(Information supplied begins)
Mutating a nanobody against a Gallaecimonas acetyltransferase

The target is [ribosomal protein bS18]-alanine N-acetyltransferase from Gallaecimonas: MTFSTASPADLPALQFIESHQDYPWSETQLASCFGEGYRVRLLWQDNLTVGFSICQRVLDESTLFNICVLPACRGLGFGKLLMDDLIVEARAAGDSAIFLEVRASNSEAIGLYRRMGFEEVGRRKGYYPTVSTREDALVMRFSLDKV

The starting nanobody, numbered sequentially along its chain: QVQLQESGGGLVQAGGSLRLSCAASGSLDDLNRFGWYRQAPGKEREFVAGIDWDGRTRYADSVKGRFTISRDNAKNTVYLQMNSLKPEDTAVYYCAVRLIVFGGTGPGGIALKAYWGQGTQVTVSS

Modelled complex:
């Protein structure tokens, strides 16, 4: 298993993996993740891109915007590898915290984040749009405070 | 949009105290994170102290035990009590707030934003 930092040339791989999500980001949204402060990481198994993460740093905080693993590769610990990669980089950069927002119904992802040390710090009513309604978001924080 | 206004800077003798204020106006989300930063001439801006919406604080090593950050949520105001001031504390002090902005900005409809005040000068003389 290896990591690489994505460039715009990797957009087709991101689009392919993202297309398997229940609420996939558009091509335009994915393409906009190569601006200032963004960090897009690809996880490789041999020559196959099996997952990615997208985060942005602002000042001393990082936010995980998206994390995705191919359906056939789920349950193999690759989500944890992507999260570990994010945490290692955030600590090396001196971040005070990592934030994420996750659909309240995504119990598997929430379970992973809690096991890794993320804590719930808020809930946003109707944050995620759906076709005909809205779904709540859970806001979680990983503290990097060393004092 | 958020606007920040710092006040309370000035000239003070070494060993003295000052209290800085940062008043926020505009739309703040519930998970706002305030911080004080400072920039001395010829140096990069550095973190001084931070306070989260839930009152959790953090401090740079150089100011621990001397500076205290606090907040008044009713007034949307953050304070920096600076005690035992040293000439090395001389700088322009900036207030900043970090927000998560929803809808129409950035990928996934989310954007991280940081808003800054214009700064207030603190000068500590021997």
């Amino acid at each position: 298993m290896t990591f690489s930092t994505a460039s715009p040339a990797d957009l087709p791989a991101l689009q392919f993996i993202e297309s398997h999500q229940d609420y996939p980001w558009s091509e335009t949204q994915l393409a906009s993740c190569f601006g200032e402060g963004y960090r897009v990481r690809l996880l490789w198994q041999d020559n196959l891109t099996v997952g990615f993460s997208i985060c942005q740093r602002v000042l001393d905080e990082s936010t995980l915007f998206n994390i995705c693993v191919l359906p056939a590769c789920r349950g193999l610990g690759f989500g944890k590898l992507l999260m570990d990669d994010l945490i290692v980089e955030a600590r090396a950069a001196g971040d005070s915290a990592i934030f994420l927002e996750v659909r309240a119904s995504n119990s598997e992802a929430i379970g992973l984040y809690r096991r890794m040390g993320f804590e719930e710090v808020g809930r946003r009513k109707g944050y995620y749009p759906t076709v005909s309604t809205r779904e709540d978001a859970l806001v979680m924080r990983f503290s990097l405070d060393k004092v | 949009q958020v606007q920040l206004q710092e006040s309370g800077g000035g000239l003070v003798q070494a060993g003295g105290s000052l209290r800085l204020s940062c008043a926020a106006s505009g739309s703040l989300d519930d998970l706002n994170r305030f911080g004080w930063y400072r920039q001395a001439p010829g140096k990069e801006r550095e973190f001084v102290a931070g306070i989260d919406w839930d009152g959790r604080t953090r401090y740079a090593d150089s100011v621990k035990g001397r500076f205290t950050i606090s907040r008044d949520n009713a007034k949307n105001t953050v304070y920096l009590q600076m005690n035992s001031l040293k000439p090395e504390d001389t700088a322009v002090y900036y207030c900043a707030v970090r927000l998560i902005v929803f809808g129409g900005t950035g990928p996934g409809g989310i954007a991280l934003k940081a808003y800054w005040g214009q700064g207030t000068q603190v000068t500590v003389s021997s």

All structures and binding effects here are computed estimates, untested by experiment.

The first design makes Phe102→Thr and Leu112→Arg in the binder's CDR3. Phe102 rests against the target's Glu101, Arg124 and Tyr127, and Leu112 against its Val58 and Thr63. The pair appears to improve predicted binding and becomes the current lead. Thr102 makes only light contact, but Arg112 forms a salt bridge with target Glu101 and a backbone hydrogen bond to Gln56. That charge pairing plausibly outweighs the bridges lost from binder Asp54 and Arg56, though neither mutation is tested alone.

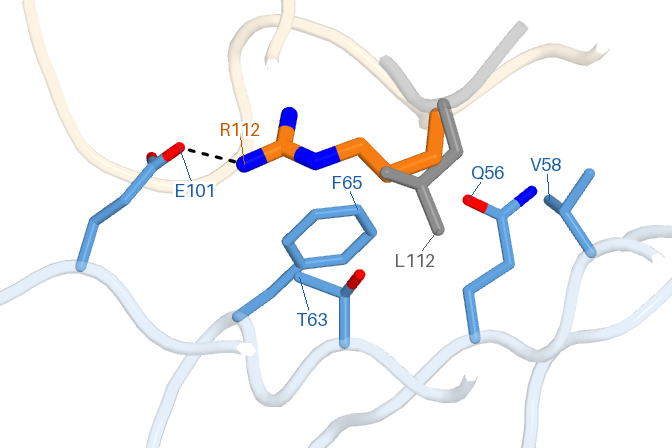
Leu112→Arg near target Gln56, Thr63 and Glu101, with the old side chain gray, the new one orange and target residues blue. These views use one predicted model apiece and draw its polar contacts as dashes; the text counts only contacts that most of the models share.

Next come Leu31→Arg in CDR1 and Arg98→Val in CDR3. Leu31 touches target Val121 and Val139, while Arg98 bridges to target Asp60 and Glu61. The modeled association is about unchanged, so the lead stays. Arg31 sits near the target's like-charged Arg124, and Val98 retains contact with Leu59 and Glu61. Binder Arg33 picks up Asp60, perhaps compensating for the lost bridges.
(Information supplied ends)
Assigned task ->
The line containing "The target is" marks the end. Please print exactly every line from the top of the data to it, both included, and nothing more.

Response ->
Mutating a nanobody against a Gallaecimonas acetyltransferase

The target is [ribosomal protein bS18]-alanine N-acetyltransferase from Gallaecimonas: MTFSTASPADLPALQFIESHQDYPWSETQLASCFGEGYRVRLLWQDNLTVGFSICQRVLDESTLFNICVLPACRGLGFGKLLMDDLIVEARAAGDSAIFLEVRASNSEAIGLYRRMGFEEVGRRKGYYPTVSTREDALVMRFSLDKV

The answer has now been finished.